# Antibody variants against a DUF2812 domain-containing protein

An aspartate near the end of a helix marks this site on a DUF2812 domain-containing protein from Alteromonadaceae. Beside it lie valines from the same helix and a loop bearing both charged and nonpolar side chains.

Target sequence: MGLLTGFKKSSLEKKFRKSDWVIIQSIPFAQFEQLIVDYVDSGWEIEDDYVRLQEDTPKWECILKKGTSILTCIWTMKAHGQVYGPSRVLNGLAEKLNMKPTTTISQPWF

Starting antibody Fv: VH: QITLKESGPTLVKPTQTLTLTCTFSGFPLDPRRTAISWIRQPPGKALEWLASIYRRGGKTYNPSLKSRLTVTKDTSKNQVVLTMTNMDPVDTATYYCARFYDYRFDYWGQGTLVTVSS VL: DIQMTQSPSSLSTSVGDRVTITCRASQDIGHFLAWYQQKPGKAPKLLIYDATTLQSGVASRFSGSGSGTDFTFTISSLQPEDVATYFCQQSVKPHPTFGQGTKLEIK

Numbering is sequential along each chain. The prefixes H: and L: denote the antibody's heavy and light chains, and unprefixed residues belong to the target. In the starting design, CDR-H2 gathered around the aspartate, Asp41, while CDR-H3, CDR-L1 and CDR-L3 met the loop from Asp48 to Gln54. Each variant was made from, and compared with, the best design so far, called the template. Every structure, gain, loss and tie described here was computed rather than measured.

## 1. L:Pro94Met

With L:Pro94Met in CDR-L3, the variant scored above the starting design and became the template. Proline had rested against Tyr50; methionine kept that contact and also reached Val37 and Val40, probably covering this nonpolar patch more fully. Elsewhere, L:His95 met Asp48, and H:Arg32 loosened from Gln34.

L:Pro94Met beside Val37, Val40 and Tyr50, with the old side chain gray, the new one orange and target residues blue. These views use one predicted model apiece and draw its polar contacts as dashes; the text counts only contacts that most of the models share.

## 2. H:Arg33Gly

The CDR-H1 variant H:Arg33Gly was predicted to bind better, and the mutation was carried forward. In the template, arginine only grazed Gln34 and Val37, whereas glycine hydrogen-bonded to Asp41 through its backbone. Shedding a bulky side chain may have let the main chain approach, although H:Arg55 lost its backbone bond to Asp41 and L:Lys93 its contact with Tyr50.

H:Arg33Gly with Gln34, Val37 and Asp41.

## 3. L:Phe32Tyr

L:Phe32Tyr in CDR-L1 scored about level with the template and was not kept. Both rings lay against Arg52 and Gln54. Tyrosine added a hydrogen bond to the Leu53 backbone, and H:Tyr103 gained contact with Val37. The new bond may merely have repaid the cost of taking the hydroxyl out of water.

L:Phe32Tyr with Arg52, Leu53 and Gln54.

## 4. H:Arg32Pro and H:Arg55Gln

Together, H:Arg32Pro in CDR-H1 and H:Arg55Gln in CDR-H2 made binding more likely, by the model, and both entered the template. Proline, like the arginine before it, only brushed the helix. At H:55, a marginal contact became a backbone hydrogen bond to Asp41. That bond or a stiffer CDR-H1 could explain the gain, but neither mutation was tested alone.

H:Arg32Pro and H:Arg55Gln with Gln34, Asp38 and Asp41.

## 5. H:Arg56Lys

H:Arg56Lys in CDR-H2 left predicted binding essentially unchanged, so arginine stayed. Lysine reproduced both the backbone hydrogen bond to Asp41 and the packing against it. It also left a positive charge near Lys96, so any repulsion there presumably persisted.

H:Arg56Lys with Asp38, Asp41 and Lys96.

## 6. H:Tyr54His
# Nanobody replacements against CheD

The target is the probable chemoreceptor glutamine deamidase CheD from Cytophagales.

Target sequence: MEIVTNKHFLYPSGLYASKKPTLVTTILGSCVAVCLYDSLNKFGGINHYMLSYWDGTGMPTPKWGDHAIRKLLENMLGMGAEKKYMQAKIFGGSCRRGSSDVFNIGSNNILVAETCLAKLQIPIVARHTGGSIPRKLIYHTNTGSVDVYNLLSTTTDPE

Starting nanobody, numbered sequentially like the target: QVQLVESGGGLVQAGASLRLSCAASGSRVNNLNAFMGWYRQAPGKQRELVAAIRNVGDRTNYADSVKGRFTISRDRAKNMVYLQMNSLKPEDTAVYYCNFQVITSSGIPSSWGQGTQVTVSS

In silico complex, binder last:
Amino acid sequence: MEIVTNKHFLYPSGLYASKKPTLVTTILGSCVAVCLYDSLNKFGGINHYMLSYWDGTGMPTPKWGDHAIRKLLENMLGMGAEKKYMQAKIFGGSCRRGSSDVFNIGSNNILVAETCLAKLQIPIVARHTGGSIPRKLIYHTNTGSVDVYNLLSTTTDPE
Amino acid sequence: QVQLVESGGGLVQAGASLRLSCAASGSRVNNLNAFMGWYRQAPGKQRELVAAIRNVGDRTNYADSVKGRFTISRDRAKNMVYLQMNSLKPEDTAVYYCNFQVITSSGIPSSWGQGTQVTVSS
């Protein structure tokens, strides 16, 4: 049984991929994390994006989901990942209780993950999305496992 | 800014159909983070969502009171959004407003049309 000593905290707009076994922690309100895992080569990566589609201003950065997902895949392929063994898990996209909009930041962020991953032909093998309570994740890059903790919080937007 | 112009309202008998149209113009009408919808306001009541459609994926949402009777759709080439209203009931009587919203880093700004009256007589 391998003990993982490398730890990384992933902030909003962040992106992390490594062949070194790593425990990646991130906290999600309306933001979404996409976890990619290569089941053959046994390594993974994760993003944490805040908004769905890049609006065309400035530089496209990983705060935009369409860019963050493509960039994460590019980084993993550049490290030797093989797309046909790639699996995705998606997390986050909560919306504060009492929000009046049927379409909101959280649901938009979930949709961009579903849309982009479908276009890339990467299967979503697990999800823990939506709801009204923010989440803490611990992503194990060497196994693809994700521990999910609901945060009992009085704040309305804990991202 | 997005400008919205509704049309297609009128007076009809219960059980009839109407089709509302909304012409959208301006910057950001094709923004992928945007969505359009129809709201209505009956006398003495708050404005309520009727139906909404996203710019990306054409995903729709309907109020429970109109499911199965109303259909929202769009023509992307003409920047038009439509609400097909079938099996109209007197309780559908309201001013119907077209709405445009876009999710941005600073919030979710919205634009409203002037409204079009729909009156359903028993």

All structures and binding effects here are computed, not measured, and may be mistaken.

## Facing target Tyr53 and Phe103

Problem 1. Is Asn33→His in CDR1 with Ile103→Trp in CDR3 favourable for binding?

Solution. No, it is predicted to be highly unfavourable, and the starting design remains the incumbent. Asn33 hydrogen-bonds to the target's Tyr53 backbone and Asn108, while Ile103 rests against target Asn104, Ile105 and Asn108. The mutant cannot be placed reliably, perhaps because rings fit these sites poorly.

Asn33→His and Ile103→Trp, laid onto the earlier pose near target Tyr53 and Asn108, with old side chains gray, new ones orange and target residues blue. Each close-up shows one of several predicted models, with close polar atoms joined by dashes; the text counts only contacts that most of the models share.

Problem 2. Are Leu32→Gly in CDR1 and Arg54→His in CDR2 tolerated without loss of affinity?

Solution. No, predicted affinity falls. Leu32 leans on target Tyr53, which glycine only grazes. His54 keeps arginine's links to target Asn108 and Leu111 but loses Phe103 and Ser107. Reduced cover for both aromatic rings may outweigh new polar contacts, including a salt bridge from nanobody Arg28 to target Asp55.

-----

• _How to complete this task_: Repeat the material exactly. Every line should match.

• _Answer below_:
# Antibody variants against a DUF2812 domain-containing protein

An aspartate near the end of a helix marks this site on a DUF2812 domain-containing protein from Alteromonadaceae. Beside it lie valines from the same helix and a loop bearing both charged and nonpolar side chains.

Target sequence: MGLLTGFKKSSLEKKFRKSDWVIIQSIPFAQFEQLIVDYVDSGWEIEDDYVRLQEDTPKWECILKKGTSILTCIWTMKAHGQVYGPSRVLNGLAEKLNMKPTTTISQPWF

Starting antibody Fv: VH: QITLKESGPTLVKPTQTLTLTCTFSGFPLDPRRTAISWIRQPPGKALEWLASIYRRGGKTYNPSLKSRLTVTKDTSKNQVVLTMTNMDPVDTATYYCARFYDYRFDYWGQGTLVTVSS VL: DIQMTQSPSSLSTSVGDRVTITCRASQDIGHFLAWYQQKPGKAPKLLIYDATTLQSGVASRFSGSGSGTDFTFTISSLQPEDVATYFCQQSVKPHPTFGQGTKLEIK

Numbering is sequential along each chain. The prefixes H: and L: denote the antibody's heavy and light chains, and unprefixed residues belong to the target. In the starting design, CDR-H2 gathered around the aspartate, Asp41, while CDR-H3, CDR-L1 and CDR-L3 met the loop from Asp48 to Gln54. Each variant was made from, and compared with, the best design so far, called the template. Every structure, gain, loss and tie described here was computed rather than measured.

## 1. L:Pro94Met

With L:Pro94Met in CDR-L3, the variant scored above the starting design and became the template. Proline had rested against Tyr50; methionine kept that contact and also reached Val37 and Val40, probably covering this nonpolar patch more fully. Elsewhere, L:His95 met Asp48, and H:Arg32 loosened from Gln34.

L:Pro94Met beside Val37, Val40 and Tyr50, with the old side chain gray, the new one orange and target residues blue. These views use one predicted model apiece and draw its polar contacts as dashes; the text counts only contacts that most of the models share.

## 2. H:Arg33Gly

The CDR-H1 variant H:Arg33Gly was predicted to bind better, and the mutation was carried forward. In the template, arginine only grazed Gln34 and Val37, whereas glycine hydrogen-bonded to Asp41 through its backbone. Shedding a bulky side chain may have let the main chain approach, although H:Arg55 lost its backbone bond to Asp41 and L:Lys93 its contact with Tyr50.

H:Arg33Gly with Gln34, Val37 and Asp41.

## 3. L:Phe32Tyr

L:Phe32Tyr in CDR-L1 scored about level with the template and was not kept. Both rings lay against Arg52 and Gln54. Tyrosine added a hydrogen bond to the Leu53 backbone, and H:Tyr103 gained contact with Val37. The new bond may merely have repaid the cost of taking the hydroxyl out of water.

L:Phe32Tyr with Arg52, Leu53 and Gln54.

## 4. H:Arg32Pro and H:Arg55Gln

Together, H:Arg32Pro in CDR-H1 and H:Arg55Gln in CDR-H2 made binding more likely, by the model, and both entered the template. Proline, like the arginine before it, only brushed the helix. At H:55, a marginal contact became a backbone hydrogen bond to Asp41. That bond or a stiffer CDR-H1 could explain the gain, but neither mutation was tested alone.

H:Arg32Pro and H:Arg55Gln with Gln34, Asp38 and Asp41.

## 5. H:Arg56Lys

H:Arg56Lys in CDR-H2 left predicted binding essentially unchanged, so arginine stayed. Lysine reproduced both the backbone hydrogen bond to Asp41 and the packing against it. It also left a positive charge near Lys96, so any repulsion there presumably persisted.

H:Arg56Lys with Asp38, Asp41 and Lys96.

## 6. H:Tyr54His
# Nanobody replacements against CheD

The target is the probable chemoreceptor glutamine deamidase CheD from Cytophagales.

Target sequence: MEIVTNKHFLYPSGLYASKKPTLVTTILGSCVAVCLYDSLNKFGGINHYMLSYWDGTGMPTPKWGDHAIRKLLENMLGMGAEKKYMQAKIFGGSCRRGSSDVFNIGSNNILVAETCLAKLQIPIVARHTGGSIPRKLIYHTNTGSVDVYNLLSTTTDPE

Starting nanobody, numbered sequentially like the target: QVQLVESGGGLVQAGASLRLSCAASGSRVNNLNAFMGWYRQAPGKQRELVAAIRNVGDRTNYADSVKGRFTISRDRAKNMVYLQMNSLKPEDTAVYYCNFQVITSSGIPSSWGQGTQVTVSS

In silico complex, binder last:
Amino acid sequence: MEIVTNKHFLYPSGLYASKKPTLVTTILGSCVAVCLYDSLNKFGGINHYMLSYWDGTGMPTPKWGDHAIRKLLENMLGMGAEKKYMQAKIFGGSCRRGSSDVFNIGSNNILVAETCLAKLQIPIVARHTGGSIPRKLIYHTNTGSVDVYNLLSTTTDPE
Amino acid sequence: QVQLVESGGGLVQAGASLRLSCAASGSRVNNLNAFMGWYRQAPGKQRELVAAIRNVGDRTNYADSVKGRFTISRDRAKNMVYLQMNSLKPEDTAVYYCNFQVITSSGIPSSWGQGTQVTVSS
């Protein structure tokens, strides 16, 4: 049984991929994390994006989901990942209780993950999305496992 | 800014159909983070969502009171959004407003049309 000593905290707009076994922690309100895992080569990566589609201003950065997902895949392929063994898990996209909009930041962020991953032909093998309570994740890059903790919080937007 | 112009309202008998149209113009009408919808306001009541459609994926949402009777759709080439209203009931009587919203880093700004009256007589 391998003990993982490398730890990384992933902030909003962040992106992390490594062949070194790593425990990646991130906290999600309306933001979404996409976890990619290569089941053959046994390594993974994760993003944490805040908004769905890049609006065309400035530089496209990983705060935009369409860019963050493509960039994460590019980084993993550049490290030797093989797309046909790639699996995705998606997390986050909560919306504060009492929000009046049927379409909101959280649901938009979930949709961009579903849309982009479908276009890339990467299967979503697990999800823990939506709801009204923010989440803490611990992503194990060497196994693809994700521990999910609901945060009992009085704040309305804990991202 | 997005400008919205509704049309297609009128007076009809219960059980009839109407089709509302909304012409959208301006910057950001094709923004992928945007969505359009129809709201209505009956006398003495708050404005309520009727139906909404996203710019990306054409995903729709309907109020429970109109499911199965109303259909929202769009023509992307003409920047038009439509609400097909079938099996109209007197309780559908309201001013119907077209709405445009876009999710941005600073919030979710919205634009409203002037409204079009729909009156359903028993």

All structures and binding effects here are computed, not measured, and may be mistaken.

## Facing target Tyr53 and Phe103

Problem 1. Is Asn33→His in CDR1 with Ile103→Trp in CDR3 favourable for binding?

Solution. No, it is predicted to be highly unfavourable, and the starting design remains the incumbent. Asn33 hydrogen-bonds to the target's Tyr53 backbone and Asn108, while Ile103 rests against target Asn104, Ile105 and Asn108. The mutant cannot be placed reliably, perhaps because rings fit these sites poorly.

Asn33→His and Ile103→Trp, laid onto the earlier pose near target Tyr53 and Asn108, with old side chains gray, new ones orange and target residues blue. Each close-up shows one of several predicted models, with close polar atoms joined by dashes; the text counts only contacts that most of the models share.

Problem 2. Are Leu32→Gly in CDR1 and Arg54→His in CDR2 tolerated without loss of affinity?

Solution. No, predicted affinity falls. Leu32 leans on target Tyr53, which glycine only grazes. His54 keeps arginine's links to target Asn108 and Leu111 but loses Phe103 and Ser107. Reduced cover for both aromatic rings may outweigh new polar contacts, including a salt bridge from nanobody Arg28 to target Asp55.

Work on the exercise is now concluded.